Jovem, não aceite construir sua vida sobre outro alicerce que não seja Jesus Cristo. Comece sua vida nova agora (João Paulo II).

Para viver o novo de Jesus o que é preciso deixar para trás?

• abandone seus vícios, corrija seus defeitos grandes e pequenos

• deixe de lado ódios e inimizades

• renuncie a idéias radicais e arrogantes; dialogue mais

• pare de pensar que o mundo gira ao redor de você

• diga não ao egoísmo, à indiferença e à superficialidade

• afaste-se daquilo que é prejudicial a seu corpo e a seu espírito

Recordo, uma vez, faz quase trinta anos, foi um dos primeiros retiros que preguei, em João Pessoa, na Paraíba, para um grupo de senhoras da RCC e o tema proposto foi “Vida Nova”. Numa determinada hora, dei um pedaço de papel a cada pessoa e pedi que escrevessem ali todas as “coisas velhas”, pecados e defeitos que bloqueavam a instauração da “vida nova” proposta. Depois disso, fizemos uma oração de renúncia (aos problemas relacionados) e tudo fosse destruído numa bacia com fogo. É assim que se começa uma vida nova... A ressurreição de Jesus é uma novidade; uma realidade sempre nova. Não é somente um fato a ser lembrado. É uma vida a ser vivida. Nossa fé na ressurreição, que é dom de Deus, não é irracional, ilusória, nem alegórica.

Nossa fé é baseada no testemunho daquela “nuvem de testemunhas” já aqui aludidas. A espiritualidade pascal, fonte que alimenta a busca de uma “vida nova” consiste em viver como Cristo viveu e se entregou ao Pai pelo mundo. Os santos fizeram isso, sem deixarem de ser muito humanos. Esta vida nova ou espiritualidade nova vem de nossa inserção em Cristo no batismo. Não somos obrigados a nos conformar com o espírito do mundo (cf. Rm 12,2). Temos um evangelho a aderir uma vida da igreja a seguir, valores cristãos a abraçar, e sobretudo, o exemplo de Cristo a viver.
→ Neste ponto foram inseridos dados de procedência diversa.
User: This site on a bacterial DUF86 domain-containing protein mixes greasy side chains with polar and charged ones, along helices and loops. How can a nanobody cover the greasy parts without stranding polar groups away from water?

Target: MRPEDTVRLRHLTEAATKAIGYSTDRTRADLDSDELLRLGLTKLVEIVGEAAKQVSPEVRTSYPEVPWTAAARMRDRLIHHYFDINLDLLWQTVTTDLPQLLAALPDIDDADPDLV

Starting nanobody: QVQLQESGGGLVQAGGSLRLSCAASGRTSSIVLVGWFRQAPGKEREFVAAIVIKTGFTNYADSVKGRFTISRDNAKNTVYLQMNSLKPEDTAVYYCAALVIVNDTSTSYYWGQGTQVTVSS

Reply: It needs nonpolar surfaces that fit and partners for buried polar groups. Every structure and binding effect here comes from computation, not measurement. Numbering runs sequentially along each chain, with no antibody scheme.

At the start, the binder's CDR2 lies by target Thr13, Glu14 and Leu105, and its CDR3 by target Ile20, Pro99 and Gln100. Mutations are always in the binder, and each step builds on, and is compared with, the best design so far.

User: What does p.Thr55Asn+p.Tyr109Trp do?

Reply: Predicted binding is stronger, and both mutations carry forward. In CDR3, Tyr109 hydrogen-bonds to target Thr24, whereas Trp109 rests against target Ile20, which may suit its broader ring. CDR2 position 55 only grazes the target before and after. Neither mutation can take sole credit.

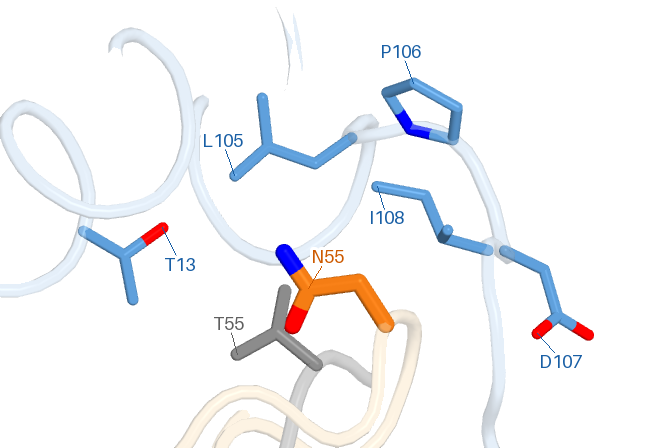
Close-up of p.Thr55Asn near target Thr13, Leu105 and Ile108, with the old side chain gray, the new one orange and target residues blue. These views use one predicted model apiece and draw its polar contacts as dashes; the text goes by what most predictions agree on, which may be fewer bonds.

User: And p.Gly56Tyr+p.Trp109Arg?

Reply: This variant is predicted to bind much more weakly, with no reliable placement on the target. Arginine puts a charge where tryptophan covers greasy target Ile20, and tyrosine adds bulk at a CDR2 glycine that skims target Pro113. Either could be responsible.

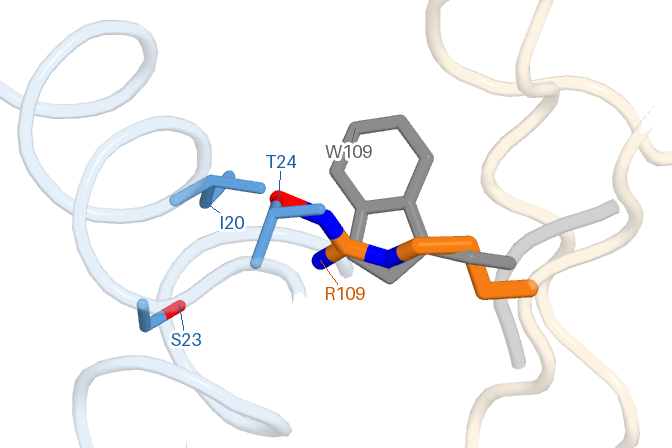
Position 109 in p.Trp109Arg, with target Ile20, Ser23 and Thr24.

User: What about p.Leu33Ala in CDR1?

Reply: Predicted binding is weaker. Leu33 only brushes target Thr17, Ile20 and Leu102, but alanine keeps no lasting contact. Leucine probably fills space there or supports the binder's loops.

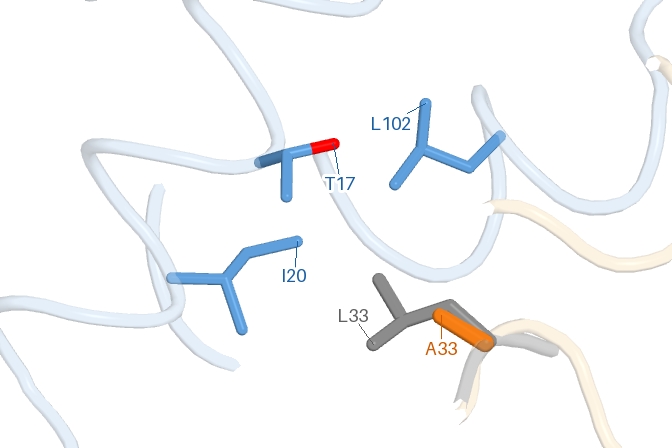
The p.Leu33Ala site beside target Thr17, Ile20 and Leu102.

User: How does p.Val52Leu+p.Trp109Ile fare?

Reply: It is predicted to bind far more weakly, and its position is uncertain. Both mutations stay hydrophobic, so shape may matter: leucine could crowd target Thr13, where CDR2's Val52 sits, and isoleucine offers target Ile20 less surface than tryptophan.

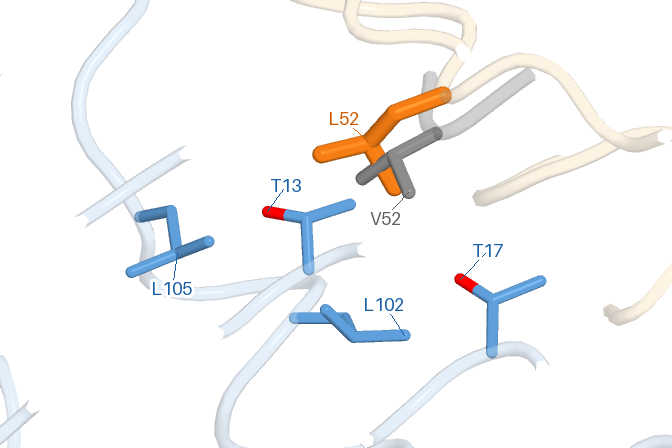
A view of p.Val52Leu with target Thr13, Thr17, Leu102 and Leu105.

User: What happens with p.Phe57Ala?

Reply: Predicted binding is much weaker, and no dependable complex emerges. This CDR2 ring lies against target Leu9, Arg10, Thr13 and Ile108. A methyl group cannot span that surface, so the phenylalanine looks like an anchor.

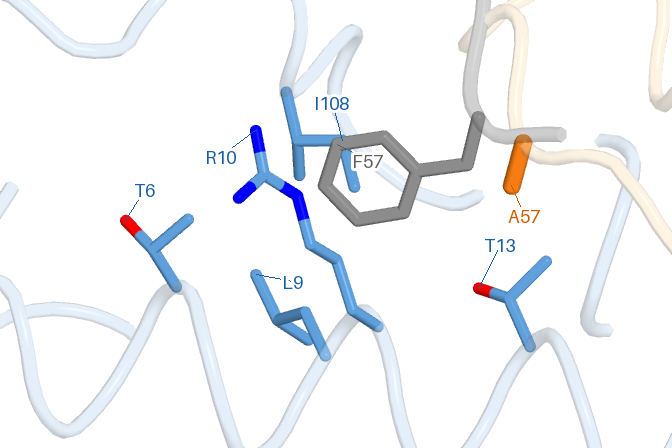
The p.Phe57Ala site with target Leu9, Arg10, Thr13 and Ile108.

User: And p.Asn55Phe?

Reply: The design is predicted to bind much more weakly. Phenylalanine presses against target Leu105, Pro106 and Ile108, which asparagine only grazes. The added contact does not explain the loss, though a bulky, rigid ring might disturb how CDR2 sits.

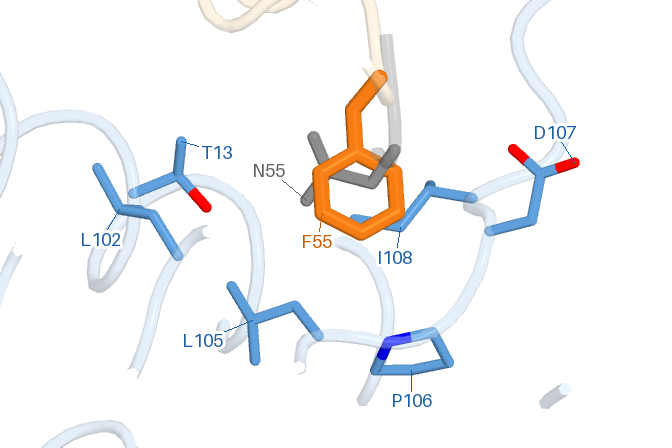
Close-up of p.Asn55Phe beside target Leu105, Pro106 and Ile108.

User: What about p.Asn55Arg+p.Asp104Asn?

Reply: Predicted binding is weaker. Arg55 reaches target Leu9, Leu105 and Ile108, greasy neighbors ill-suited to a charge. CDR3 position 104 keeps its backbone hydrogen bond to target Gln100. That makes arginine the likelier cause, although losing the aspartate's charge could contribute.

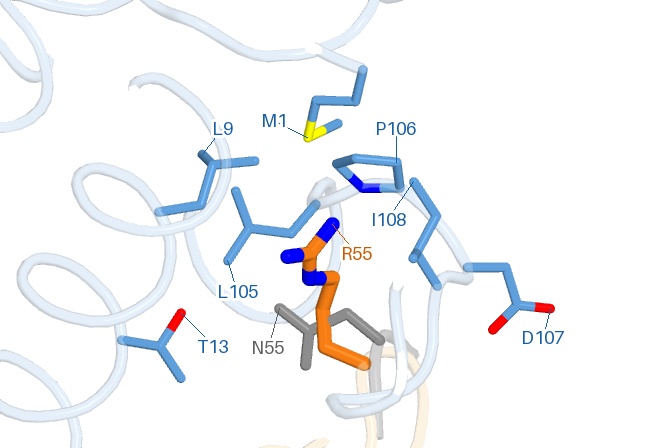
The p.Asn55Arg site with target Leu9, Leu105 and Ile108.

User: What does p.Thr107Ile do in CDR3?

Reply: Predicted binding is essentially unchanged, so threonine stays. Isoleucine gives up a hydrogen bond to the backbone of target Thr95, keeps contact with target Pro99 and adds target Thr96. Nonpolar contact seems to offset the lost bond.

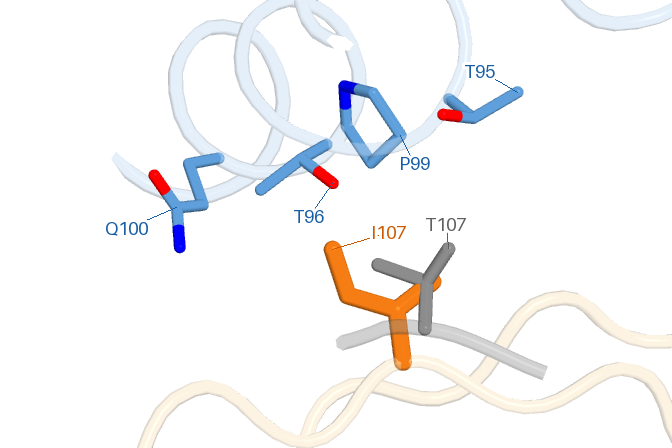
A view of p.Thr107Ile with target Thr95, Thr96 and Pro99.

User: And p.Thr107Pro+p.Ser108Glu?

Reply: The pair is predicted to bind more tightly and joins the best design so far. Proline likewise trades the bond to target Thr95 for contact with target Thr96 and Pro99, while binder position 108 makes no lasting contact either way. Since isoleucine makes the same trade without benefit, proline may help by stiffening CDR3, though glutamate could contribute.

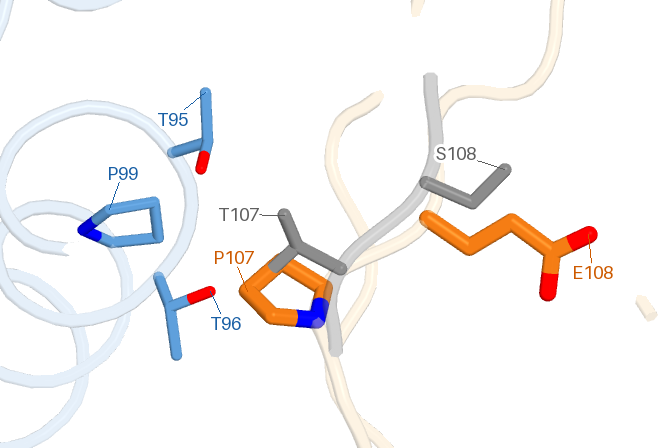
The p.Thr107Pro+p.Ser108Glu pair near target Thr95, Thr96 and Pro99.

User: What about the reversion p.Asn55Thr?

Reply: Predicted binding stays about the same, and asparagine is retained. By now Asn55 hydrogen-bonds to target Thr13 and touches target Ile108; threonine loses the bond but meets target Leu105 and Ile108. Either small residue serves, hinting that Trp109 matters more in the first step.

Como os primeiros cristãos, precisamos viver uma vida nova, uma nova espiritualidade, atuante, consciente e discernida. Para os judeus exilados, um resto (shear) que voltou (shub) a “vida nova” começou para quem teve iluminação para optar pelo retorno; muitos ficaram na escuridão do exílio na Babilônia. Outros, que ficaram na Palestina se deixaram dominar pelas trevas de um povo que se acovardou e perdeu sua liberdade

4. O DIÁLOGO

O que quer dizer diálogo? onde luz e liberdade se abraçam num diálogo obsequioso? O verbete diálogo vem do grego, diálogos, onde diá aponta para “dois pontos” e logos se refere a palavras. Trata-se da fala em que há a interação entre dois ou mais indivíduos; colóquio, conversa é um contato ou discussão entre duas partes em busca de um acordo. Nesse aspecto, o diálogo sempre subentende a comunicação entre duas inteligências ou valores, num mesmo nível de sintonia, em um canal necessariamente de mão-dupla. Como luz e liberdade podem se comunicar para dialogar? É preciso reunir essas tuas teses em convergência, sem oposição. Assim como justiça e paz se abraçam, fé e amor se complementam, também luz e liberdade têm condições de estabelecer uma sintonia no sentido de buscar a vida nova preconizada por Jesus.

Como disse na abertura, não quis fazer um confronto entre luz e liberdade; elas nada têm de antagônico, mas de harmônico. Como duas teses, elas, e foi visto neste trabalho, não geram uma síntese, onde uma se funda sobre os escombros da outra, mas resulta – isto sim – no surgimento de uma super-tese, onde ambas convergem, se apóiam, dão suporte uma à outra, e são capazes de estabelecer, pelo diálogo realizado, um itinerário. Em nosso caso, um itinerário cristão, de vida nova, a partir da práxis do Ressuscitado. Ele é luz e liberdade.

Esta meditação de espiritualidade, utilizada em um retiro, pela riqueza que permite respigar, irá, depois de ampliada, se tornar um livro.

Texto-base de um retiro para padres levado a efeito em abril de 2010 no interior de São Paulo. O autor é Biblista e Doutor Teologia Moral. Autor de mais de uma centena de livros, entre eles “Jesus Cristo, a libertação de Javé”, Ed. Ave-Maria, 1999.